>>

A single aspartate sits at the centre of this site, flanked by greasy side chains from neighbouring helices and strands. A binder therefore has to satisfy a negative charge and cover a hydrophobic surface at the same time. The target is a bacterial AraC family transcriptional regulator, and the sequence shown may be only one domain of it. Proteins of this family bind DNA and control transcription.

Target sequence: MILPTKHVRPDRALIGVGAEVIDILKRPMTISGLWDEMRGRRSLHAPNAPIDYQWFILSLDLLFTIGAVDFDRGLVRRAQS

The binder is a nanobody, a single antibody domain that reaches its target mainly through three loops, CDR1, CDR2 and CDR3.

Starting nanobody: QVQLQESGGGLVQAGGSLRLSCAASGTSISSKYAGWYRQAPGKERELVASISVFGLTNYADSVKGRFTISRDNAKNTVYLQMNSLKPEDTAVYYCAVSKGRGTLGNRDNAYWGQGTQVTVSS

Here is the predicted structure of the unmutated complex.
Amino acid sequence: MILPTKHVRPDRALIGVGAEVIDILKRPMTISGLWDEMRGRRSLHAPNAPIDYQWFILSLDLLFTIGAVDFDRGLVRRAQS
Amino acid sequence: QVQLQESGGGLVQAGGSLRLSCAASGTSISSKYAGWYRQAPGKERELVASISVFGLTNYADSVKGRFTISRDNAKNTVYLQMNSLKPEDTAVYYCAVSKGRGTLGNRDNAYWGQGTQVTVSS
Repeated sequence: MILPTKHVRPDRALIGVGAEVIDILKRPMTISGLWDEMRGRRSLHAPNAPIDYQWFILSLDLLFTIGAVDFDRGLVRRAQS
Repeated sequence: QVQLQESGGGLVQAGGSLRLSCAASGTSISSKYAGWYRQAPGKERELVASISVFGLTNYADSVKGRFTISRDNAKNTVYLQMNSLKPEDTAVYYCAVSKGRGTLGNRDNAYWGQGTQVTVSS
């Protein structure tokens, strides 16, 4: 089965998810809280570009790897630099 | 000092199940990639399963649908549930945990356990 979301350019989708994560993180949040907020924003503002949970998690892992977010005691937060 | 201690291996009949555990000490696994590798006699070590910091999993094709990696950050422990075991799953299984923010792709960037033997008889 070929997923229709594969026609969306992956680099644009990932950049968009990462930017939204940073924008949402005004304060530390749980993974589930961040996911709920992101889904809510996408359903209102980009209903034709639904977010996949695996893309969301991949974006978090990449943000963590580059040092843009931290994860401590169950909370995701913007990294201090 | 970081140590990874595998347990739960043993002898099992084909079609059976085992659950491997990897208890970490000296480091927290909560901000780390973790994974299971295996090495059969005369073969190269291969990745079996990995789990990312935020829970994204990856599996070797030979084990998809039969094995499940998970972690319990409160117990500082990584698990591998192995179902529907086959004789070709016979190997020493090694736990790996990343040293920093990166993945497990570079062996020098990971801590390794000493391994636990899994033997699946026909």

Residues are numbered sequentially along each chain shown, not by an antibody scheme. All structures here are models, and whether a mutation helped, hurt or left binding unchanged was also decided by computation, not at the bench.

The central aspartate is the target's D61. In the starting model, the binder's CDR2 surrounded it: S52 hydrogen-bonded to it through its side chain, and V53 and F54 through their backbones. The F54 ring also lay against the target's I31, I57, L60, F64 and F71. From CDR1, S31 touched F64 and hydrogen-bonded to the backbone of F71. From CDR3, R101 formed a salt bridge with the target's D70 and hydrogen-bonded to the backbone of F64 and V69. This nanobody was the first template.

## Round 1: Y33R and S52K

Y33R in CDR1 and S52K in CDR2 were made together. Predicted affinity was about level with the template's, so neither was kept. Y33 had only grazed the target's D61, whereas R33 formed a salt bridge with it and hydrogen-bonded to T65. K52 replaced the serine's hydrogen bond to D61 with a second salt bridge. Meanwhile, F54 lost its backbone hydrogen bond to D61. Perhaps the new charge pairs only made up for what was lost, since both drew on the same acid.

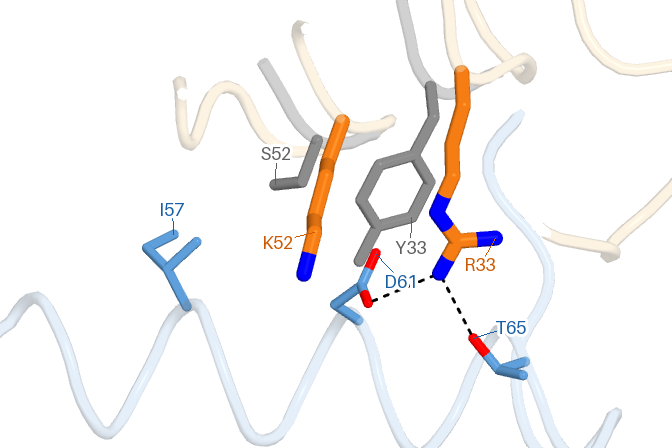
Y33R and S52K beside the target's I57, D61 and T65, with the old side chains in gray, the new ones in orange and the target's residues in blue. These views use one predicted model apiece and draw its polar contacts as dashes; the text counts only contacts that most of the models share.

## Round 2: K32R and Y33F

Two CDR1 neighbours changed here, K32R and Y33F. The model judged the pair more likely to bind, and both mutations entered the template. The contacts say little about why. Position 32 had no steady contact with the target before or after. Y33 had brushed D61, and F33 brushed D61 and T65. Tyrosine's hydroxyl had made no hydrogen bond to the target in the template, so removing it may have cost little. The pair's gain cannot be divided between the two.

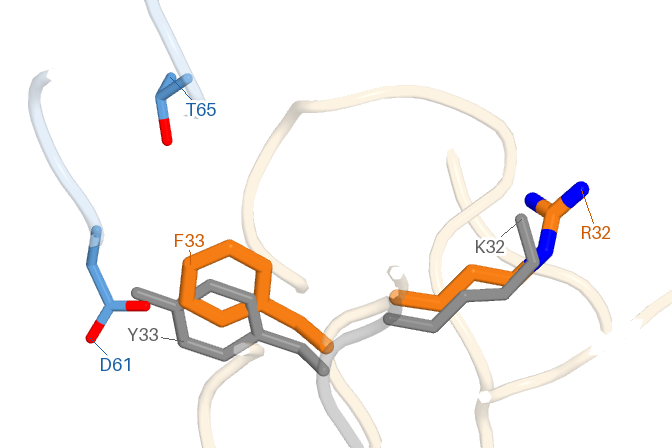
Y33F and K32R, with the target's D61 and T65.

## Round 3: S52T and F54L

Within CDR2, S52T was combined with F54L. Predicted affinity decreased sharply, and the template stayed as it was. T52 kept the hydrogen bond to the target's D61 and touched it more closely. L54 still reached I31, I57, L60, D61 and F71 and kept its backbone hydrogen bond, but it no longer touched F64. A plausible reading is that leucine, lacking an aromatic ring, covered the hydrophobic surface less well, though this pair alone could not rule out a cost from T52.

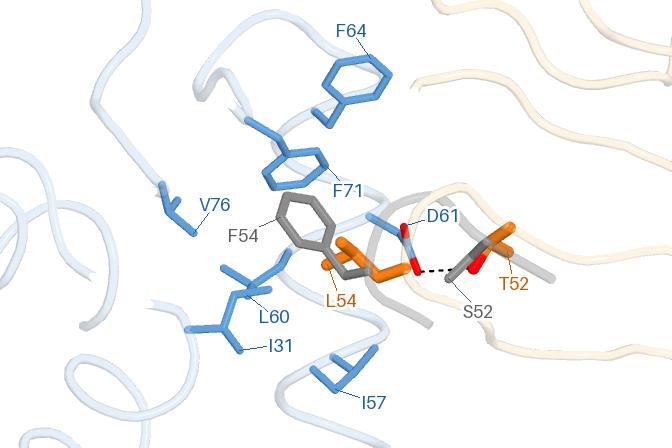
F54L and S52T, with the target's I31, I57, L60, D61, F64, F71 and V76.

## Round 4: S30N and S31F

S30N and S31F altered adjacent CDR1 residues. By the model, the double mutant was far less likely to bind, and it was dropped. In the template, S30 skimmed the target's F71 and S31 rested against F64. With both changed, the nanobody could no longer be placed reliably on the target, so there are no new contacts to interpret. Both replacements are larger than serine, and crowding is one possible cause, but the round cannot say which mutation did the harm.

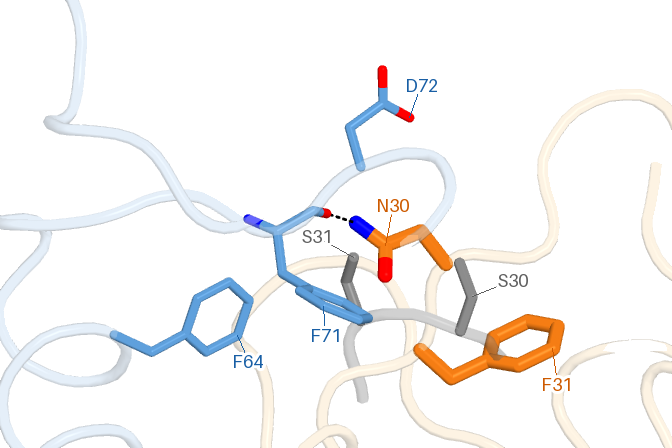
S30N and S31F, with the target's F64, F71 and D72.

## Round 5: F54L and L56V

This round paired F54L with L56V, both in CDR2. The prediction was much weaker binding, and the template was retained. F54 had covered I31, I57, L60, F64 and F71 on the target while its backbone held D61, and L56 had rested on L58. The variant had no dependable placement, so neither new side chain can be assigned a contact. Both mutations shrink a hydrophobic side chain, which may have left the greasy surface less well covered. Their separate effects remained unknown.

<<
>>

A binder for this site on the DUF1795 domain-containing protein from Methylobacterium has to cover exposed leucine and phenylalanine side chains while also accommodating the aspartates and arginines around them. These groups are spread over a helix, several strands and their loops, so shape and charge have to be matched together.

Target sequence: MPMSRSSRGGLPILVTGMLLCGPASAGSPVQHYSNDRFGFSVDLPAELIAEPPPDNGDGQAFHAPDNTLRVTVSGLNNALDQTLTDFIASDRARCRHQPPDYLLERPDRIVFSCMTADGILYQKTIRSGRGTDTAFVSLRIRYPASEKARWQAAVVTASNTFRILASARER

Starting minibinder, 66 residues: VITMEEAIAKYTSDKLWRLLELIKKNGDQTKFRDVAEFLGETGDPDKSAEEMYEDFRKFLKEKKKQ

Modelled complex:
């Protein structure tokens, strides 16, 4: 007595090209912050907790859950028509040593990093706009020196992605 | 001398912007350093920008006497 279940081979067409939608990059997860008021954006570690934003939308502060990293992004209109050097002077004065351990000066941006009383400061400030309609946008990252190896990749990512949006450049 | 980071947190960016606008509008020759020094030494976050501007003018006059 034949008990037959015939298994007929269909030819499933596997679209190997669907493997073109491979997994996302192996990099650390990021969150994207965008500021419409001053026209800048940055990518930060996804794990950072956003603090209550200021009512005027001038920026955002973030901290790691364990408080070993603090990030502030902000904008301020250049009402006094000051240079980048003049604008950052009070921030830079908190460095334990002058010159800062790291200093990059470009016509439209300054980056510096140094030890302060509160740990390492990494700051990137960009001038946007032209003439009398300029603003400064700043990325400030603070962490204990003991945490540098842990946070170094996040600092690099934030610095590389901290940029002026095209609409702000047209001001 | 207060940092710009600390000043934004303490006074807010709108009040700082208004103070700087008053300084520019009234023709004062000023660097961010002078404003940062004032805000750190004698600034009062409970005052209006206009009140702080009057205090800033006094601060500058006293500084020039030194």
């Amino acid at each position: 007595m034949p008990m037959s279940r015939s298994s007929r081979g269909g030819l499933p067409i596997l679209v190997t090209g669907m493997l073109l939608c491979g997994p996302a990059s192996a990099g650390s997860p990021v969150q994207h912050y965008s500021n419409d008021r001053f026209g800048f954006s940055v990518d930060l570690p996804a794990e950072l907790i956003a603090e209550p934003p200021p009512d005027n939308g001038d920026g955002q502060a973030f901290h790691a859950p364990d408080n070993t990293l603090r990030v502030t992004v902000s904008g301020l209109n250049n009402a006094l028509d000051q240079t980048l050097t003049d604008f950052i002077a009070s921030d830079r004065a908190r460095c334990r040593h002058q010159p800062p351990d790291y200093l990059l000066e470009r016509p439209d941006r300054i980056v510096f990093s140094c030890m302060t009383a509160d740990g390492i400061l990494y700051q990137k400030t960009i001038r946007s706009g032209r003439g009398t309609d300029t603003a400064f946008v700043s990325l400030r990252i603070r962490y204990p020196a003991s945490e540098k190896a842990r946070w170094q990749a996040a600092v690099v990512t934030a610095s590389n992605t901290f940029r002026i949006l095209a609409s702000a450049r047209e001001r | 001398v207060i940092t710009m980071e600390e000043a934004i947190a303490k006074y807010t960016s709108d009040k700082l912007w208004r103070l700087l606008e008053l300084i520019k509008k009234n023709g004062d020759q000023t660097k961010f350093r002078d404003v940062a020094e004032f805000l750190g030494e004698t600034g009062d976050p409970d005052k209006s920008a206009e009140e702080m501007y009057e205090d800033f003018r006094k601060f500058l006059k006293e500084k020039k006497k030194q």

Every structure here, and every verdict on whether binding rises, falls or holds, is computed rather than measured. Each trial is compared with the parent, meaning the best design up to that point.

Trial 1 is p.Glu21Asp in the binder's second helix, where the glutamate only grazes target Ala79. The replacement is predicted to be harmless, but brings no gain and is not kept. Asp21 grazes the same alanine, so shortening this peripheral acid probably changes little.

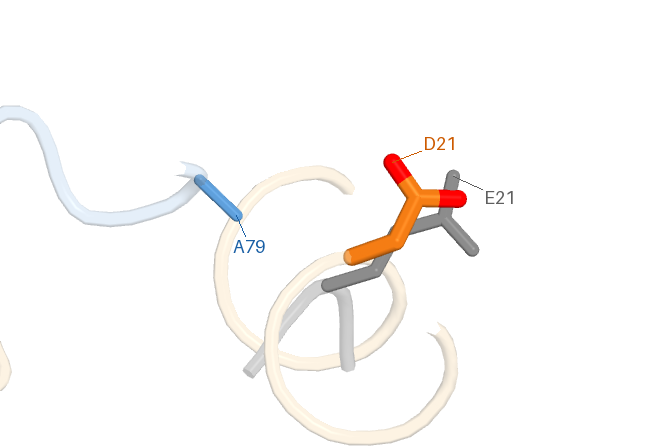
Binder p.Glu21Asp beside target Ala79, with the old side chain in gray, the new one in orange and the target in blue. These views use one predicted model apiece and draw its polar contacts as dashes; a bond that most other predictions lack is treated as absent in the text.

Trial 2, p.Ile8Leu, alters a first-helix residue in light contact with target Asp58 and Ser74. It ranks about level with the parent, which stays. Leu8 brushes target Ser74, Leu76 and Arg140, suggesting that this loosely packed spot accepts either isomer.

<<

■ **YOUR OBJECTIVE**:
Nothing but the lines from the one with "Y33R and S52K beside" up to and including the one with "## Round 3: S52T and F54L" should be printed, exactly as they read above. Please keep the pictures out.

■ **TASK SOLUTION**:
Y33R and S52K beside the target's I57, D61 and T65, with the old side chains in gray, the new ones in orange and the target's residues in blue. These views use one predicted model apiece and draw its polar contacts as dashes; the text counts only contacts that most of the models share.

## Round 2: K32R and Y33F

Two CDR1 neighbours changed here, K32R and Y33F. The model judged the pair more likely to bind, and both mutations entered the template. The contacts say little about why. Position 32 had no steady contact with the target before or after. Y33 had brushed D61, and F33 brushed D61 and T65. Tyrosine's hydroxyl had made no hydrogen bond to the target in the template, so removing it may have cost little. The pair's gain cannot be divided between the two.

Y33F and K32R, with the target's D61 and T65.

## Round 3: S52T and F54L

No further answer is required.